Foto: http://gesporte.blogspot.com.br
“É preciso pensar nas questões que são em tese decorrente da falta de equipamentos públicos de esporte, cultura, lazer, especialmente para periferias, com maior dificuldade de acesso a saneamento básico, a água encanada, escolas, ou seja, na verdade a questão da discussão sobre a política de esporte nas periferias é, também, discutir os problemas das questões como violência. Eu sou daqueles que defende que a discussão sobre políticas públicas, sobretudo, que tenha a população infanto juvenil como protagonista, não pode ser discutida de forma pontual, mas discutir o conjunto das políticas para essa clientela.”
PARTICIPAÇÃO SOCIAL
Pesquisando no site oficial da Prefeitura do Recife sobre participação social, encontramos a aba Conselhos Municipais. Lá, você acha desde o Conselho Municipal de Alimentação Escolar, até o de Combate às Drogas. Sem tirar o mérito de ambos, e apesar de existir o Conselho Municipal de Políticas Públicas para a Juventude, nós não visualizamos o Conselho Municipal de Esportes, ou algo do gênero. Afinal, não é só o jovem que pratica as modalidades esportivas.
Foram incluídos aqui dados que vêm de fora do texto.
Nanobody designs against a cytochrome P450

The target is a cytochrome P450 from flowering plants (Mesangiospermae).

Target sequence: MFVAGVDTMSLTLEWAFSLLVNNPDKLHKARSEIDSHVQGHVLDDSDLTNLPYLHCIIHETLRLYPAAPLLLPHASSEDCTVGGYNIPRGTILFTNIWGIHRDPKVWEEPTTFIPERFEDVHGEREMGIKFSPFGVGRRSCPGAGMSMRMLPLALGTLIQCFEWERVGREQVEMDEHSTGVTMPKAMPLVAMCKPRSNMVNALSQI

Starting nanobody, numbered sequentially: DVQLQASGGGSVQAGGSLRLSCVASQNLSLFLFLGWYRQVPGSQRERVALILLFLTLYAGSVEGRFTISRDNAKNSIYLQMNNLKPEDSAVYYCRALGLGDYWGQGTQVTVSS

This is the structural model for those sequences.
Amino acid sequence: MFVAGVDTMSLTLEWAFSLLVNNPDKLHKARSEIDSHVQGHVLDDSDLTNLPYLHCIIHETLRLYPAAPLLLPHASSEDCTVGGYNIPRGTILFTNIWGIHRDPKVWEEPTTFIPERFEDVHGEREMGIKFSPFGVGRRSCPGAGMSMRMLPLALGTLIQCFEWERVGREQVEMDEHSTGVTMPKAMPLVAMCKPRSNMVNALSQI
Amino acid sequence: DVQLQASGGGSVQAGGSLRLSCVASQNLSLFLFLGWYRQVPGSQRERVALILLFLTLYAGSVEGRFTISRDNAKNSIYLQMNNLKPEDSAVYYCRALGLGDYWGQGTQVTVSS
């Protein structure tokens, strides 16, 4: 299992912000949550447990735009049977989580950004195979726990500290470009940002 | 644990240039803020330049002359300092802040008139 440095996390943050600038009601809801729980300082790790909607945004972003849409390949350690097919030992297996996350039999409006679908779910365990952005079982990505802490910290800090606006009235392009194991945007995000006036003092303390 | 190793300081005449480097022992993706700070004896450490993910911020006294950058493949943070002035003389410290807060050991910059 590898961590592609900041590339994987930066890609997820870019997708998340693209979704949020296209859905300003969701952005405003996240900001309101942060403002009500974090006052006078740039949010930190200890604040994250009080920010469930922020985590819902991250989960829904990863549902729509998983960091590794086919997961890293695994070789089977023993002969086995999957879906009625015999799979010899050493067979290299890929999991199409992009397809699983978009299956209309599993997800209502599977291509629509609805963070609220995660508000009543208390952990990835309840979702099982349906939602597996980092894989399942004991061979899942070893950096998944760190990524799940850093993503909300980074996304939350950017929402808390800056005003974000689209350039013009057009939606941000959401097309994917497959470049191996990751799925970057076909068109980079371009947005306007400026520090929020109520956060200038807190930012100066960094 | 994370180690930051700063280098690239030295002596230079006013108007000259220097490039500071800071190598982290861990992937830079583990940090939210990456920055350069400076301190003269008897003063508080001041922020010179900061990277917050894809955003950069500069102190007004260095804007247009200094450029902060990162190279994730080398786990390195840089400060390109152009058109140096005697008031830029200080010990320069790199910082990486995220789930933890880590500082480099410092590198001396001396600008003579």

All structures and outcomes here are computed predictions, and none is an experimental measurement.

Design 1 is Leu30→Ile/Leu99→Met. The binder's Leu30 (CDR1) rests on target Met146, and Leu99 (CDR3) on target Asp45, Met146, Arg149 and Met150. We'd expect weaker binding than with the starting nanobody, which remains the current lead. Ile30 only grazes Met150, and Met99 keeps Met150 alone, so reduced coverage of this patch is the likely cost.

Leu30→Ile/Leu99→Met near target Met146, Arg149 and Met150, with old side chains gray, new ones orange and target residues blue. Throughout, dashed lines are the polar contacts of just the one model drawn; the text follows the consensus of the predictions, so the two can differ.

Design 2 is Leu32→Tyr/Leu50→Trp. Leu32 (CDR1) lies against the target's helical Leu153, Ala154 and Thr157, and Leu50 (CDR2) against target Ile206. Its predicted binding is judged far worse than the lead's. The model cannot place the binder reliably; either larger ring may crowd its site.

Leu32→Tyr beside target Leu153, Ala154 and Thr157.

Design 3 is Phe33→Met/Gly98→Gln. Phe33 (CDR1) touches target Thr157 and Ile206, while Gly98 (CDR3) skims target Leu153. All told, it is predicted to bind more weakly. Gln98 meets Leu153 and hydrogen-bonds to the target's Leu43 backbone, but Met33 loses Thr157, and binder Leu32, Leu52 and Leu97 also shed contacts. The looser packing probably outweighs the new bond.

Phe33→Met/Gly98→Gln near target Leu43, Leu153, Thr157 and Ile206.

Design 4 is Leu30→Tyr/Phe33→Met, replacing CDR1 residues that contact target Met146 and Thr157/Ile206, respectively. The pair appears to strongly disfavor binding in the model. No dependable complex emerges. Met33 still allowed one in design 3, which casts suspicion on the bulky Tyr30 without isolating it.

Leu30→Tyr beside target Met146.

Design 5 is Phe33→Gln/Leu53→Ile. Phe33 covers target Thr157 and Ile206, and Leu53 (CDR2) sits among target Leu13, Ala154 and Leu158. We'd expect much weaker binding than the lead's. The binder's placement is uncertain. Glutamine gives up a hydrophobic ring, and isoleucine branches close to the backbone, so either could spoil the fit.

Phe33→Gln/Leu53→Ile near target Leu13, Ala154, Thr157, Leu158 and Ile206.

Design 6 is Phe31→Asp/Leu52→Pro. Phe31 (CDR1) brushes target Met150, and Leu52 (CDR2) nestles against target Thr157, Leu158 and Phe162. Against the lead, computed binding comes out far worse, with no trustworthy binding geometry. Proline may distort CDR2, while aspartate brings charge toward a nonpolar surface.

INVESTIMENTO NO ESPORTE. A FONTE SECOU?
Na Série: “A fonte secou - E agora?’’ do programa Esporte Espetacular, da Rede Globo, o repórter Marcos Uchoa apresentou dados que afirmam: “98% do dinheiro que sustenta o esporte no Brasil são recursos públicos, verbas do governo federal e passado os grandes eventos como Olimpíadas e Copa do Mundo. No meio de uma crise econômica, o esporte deixou de ser prioridade para quem cuida do orçamento em Brasília.
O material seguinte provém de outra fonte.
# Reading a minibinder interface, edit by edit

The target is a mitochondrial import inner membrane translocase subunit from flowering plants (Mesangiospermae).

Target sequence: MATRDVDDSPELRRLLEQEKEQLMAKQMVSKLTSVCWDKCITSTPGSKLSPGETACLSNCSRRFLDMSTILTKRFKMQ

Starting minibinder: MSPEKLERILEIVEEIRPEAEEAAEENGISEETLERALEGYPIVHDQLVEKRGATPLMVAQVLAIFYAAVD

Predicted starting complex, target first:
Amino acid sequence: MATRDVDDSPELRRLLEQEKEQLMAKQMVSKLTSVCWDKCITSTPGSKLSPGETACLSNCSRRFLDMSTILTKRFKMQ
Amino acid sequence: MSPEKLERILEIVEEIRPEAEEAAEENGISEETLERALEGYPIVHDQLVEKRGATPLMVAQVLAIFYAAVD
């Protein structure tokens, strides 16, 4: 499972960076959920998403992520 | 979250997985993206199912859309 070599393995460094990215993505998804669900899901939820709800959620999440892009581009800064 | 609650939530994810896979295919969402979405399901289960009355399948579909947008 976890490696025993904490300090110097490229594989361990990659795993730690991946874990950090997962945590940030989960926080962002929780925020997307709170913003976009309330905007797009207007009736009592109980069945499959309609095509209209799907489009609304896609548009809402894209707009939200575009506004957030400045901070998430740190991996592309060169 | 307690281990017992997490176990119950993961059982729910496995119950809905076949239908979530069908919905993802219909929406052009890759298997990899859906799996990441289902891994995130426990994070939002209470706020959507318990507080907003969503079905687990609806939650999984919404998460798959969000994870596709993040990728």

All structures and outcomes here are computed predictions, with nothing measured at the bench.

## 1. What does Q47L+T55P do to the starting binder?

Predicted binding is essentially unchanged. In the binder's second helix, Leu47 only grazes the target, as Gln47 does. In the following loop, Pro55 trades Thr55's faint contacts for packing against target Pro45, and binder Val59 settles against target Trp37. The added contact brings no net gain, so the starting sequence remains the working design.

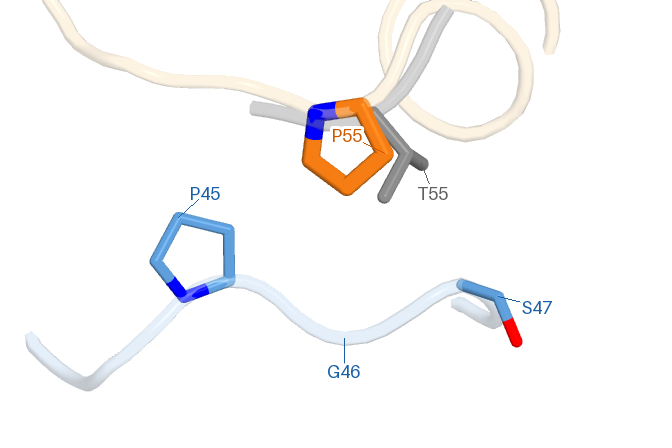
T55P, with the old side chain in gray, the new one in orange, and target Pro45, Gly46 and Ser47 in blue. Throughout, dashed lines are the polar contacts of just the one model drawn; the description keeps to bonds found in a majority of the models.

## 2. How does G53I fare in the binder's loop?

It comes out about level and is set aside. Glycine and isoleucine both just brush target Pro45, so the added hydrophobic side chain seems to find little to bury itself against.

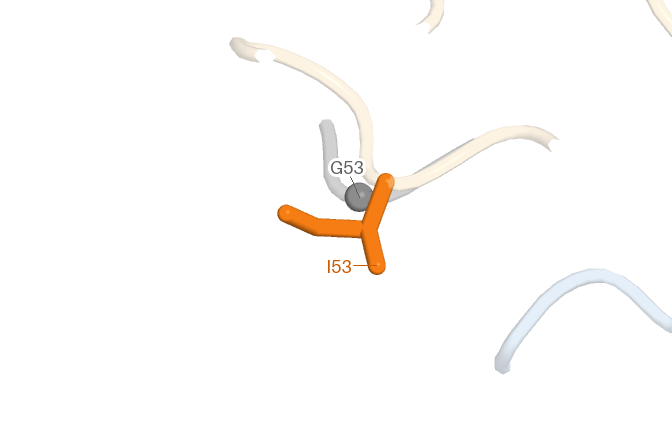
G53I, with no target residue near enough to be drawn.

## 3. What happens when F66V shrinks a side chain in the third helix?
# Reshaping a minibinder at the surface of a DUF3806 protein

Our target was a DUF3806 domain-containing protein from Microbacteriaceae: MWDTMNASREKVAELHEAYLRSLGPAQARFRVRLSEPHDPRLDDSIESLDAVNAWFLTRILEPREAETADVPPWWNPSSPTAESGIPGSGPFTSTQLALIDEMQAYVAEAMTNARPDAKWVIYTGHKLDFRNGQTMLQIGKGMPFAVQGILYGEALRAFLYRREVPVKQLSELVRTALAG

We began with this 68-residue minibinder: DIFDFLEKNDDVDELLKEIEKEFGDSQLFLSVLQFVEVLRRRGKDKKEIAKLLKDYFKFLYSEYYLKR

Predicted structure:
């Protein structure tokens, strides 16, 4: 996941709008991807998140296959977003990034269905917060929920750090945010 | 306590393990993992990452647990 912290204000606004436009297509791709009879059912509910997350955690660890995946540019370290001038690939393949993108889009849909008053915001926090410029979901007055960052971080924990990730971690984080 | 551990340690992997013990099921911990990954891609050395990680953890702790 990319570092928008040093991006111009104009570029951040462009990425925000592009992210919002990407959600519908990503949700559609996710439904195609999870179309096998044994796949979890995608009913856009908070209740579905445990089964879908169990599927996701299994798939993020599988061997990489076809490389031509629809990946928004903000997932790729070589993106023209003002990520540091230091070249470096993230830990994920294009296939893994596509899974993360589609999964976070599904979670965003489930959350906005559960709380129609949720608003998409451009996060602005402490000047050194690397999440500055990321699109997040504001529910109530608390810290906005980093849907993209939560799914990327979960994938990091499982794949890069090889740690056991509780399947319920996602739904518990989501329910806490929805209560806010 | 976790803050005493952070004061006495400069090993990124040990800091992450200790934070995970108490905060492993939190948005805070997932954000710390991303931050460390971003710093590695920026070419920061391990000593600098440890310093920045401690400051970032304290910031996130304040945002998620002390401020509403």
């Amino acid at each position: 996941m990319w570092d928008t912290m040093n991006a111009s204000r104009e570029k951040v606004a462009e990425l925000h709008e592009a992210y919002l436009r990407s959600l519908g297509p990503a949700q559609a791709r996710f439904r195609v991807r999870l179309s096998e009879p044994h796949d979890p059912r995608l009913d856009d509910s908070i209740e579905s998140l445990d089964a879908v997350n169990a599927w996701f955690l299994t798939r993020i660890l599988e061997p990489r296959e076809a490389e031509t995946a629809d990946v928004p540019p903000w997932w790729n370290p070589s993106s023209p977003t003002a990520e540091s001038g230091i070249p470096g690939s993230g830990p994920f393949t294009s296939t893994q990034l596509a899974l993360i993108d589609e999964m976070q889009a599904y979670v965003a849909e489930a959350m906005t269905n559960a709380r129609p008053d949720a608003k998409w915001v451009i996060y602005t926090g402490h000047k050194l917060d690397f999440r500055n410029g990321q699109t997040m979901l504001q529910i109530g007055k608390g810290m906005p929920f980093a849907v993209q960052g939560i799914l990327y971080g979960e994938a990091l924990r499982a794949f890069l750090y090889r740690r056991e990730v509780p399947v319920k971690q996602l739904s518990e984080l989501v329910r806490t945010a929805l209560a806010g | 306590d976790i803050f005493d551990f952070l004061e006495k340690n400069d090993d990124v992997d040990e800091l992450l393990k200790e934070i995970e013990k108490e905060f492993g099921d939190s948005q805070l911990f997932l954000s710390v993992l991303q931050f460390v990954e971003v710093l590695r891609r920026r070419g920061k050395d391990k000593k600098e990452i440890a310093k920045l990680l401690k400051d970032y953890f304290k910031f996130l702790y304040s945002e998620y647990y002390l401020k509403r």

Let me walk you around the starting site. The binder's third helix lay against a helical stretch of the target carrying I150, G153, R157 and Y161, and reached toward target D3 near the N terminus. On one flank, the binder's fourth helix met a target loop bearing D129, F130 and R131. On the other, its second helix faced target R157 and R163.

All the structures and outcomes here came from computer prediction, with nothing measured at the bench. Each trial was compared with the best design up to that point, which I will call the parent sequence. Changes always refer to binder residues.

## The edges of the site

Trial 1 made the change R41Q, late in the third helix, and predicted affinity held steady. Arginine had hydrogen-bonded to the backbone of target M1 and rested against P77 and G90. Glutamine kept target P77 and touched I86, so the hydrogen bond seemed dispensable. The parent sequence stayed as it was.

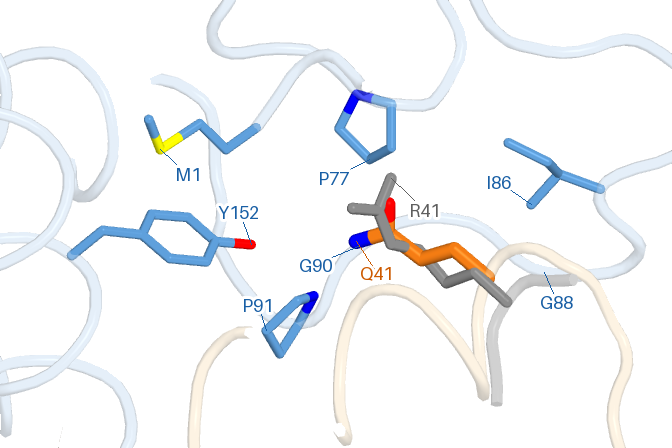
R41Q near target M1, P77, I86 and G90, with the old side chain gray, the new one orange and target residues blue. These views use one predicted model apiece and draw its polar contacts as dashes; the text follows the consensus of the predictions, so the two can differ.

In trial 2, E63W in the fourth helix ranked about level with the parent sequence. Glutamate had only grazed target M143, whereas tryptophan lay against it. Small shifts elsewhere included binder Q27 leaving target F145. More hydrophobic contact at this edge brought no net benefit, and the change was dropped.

No primeiro episódio, o olhar sobre menores investimentos nos esportes olímpicos foi retratado aprofundadamente. O pós Olimpíadas trouxe um cenário traumático para os atletas de alto nível. Sem patrocínio, ficaram sem técnico, nutricionista e psicólogo. Resultado: a situação declinou ocasionando não só a queda de rendimento, como no ranking dos melhores do mundo. Com um custo elevado para se manter, os holofotes das Olimpíadas se transformaram em incertezas para os medalhistas brasileiros.
Segundo a série, as principais vias de financiamento desses atletas são: a Lei Agnelo Piva, que dedica 3,2% das rendas das Loterias Federais, dividindo entre o Comitê Olímpico do Brasil, Comitê Paralímpico Brasileiro e a Confederação Brasileira dos Clubes; a Lei de Incentivo ao Esporte, onde o Imposto de Renda das Empresas são direcionados diretamente a projetos esportivos; o Bolsa Atleta e a Bolsa Pódio, que ajudam atletas da elite que tem boa chance de pódio nas competições. Os convênios firmados no Ministério dos Esportes, o patrocínio de empresas estatais como os Correios, Caixa Econômica Federal, Banco do Brasil, etc é outra fonte importante, além das Forças Armadas.
Fica claro, portanto, que ainda há muito a ser feito para que se fortaleça o entendimento sobre a importância que as práticas esportivas possuem. O esporte vai muito além, ele muda vidas e a realidade das pessoas.